Sledge, who is not a professional writer like the above gentleman but writes, in my opinion, equally as well. As such Sledge has written the quintissential experience of the Marine in the Pacific War. it is one of the best, eloquent, haunting, and poetic reads I have every come across as any war memoir and very, very scary.
I think that one should be able to read through it quickly. I also liked it cause I ended up clawing through the jungle in the Horseshoe region on Peleliu and seeing nothing but gun positions, caves, and small human shaped holes in the coral landscape with Sake Bottles and used and unused cartridges in the holes.
I took this book to Peleliu in 1998. The Jungle has mostly come back and there are few tourists on the Island,and none off the very few trails. The caves are littered with broken Japanese Army helmets, some rusted badly, others with the green in good condition.

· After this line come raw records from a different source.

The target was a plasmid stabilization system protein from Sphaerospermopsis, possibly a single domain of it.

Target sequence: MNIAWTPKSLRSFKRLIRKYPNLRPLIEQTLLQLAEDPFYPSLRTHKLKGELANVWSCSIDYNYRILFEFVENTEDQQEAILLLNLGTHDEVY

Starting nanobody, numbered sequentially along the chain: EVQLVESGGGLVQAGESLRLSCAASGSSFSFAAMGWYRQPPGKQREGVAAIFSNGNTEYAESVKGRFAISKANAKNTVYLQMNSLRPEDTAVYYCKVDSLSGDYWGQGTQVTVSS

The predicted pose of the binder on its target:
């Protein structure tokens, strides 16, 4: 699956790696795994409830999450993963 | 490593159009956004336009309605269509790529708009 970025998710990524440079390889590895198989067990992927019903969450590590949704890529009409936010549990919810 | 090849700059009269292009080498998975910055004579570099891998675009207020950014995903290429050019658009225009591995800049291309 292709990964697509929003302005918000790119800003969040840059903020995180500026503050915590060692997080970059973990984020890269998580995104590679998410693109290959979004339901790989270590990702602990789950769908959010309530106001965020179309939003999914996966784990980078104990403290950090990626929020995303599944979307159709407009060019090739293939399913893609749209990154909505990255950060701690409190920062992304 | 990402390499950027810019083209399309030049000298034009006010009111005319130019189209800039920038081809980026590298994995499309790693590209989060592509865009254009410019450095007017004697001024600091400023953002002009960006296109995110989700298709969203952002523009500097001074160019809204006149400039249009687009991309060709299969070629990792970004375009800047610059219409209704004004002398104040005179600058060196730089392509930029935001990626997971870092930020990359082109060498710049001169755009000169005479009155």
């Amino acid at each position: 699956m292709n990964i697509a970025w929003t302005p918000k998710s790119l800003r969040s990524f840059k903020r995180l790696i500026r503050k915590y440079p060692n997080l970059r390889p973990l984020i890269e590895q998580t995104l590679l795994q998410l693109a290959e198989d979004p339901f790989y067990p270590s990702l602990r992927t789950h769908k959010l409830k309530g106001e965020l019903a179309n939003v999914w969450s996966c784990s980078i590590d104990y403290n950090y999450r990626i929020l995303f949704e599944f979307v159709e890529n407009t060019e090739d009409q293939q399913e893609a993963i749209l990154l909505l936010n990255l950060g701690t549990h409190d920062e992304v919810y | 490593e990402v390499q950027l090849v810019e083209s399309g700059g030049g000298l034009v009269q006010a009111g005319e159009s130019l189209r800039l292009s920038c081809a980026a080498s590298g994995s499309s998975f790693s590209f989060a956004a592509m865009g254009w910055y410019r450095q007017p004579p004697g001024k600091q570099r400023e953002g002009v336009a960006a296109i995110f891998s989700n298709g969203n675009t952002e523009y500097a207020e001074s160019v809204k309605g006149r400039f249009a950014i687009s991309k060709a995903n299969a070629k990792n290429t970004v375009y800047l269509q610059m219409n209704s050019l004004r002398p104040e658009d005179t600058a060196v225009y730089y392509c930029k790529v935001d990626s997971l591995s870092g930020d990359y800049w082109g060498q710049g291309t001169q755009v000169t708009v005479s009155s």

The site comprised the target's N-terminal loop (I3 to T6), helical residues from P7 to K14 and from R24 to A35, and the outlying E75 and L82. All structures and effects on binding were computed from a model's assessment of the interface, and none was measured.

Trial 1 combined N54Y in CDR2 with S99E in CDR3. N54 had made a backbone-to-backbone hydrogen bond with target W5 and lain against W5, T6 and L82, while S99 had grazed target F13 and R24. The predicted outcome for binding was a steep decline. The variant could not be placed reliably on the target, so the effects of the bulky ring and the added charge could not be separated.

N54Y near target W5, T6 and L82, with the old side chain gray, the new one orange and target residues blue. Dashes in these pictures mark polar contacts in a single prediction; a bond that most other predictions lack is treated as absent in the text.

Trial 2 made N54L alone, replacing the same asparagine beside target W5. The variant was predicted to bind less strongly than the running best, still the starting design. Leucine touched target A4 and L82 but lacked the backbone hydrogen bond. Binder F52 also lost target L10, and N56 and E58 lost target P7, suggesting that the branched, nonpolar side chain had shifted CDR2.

One can see nothing but jungle cleaved coral. After passing the usual "squid pots" (what the Japanese called the small coral caves and holes the dot the island). Suddenly I was standing on an old oil drum, now rusted the same colour as the brown moss of the jungle. Then another drum.... Rows of drums filled with coral. About at least 50 of them lined to a depth of three of four-deep covering the entrance to a coral cave. The front of the drums were torn and shredded by large calibre fire -- probably .50 calibre I surmise by the size of the holes. Despite its layers of armour I could not help but think that the Marines probably knocked the position out early, though it would have done them little good.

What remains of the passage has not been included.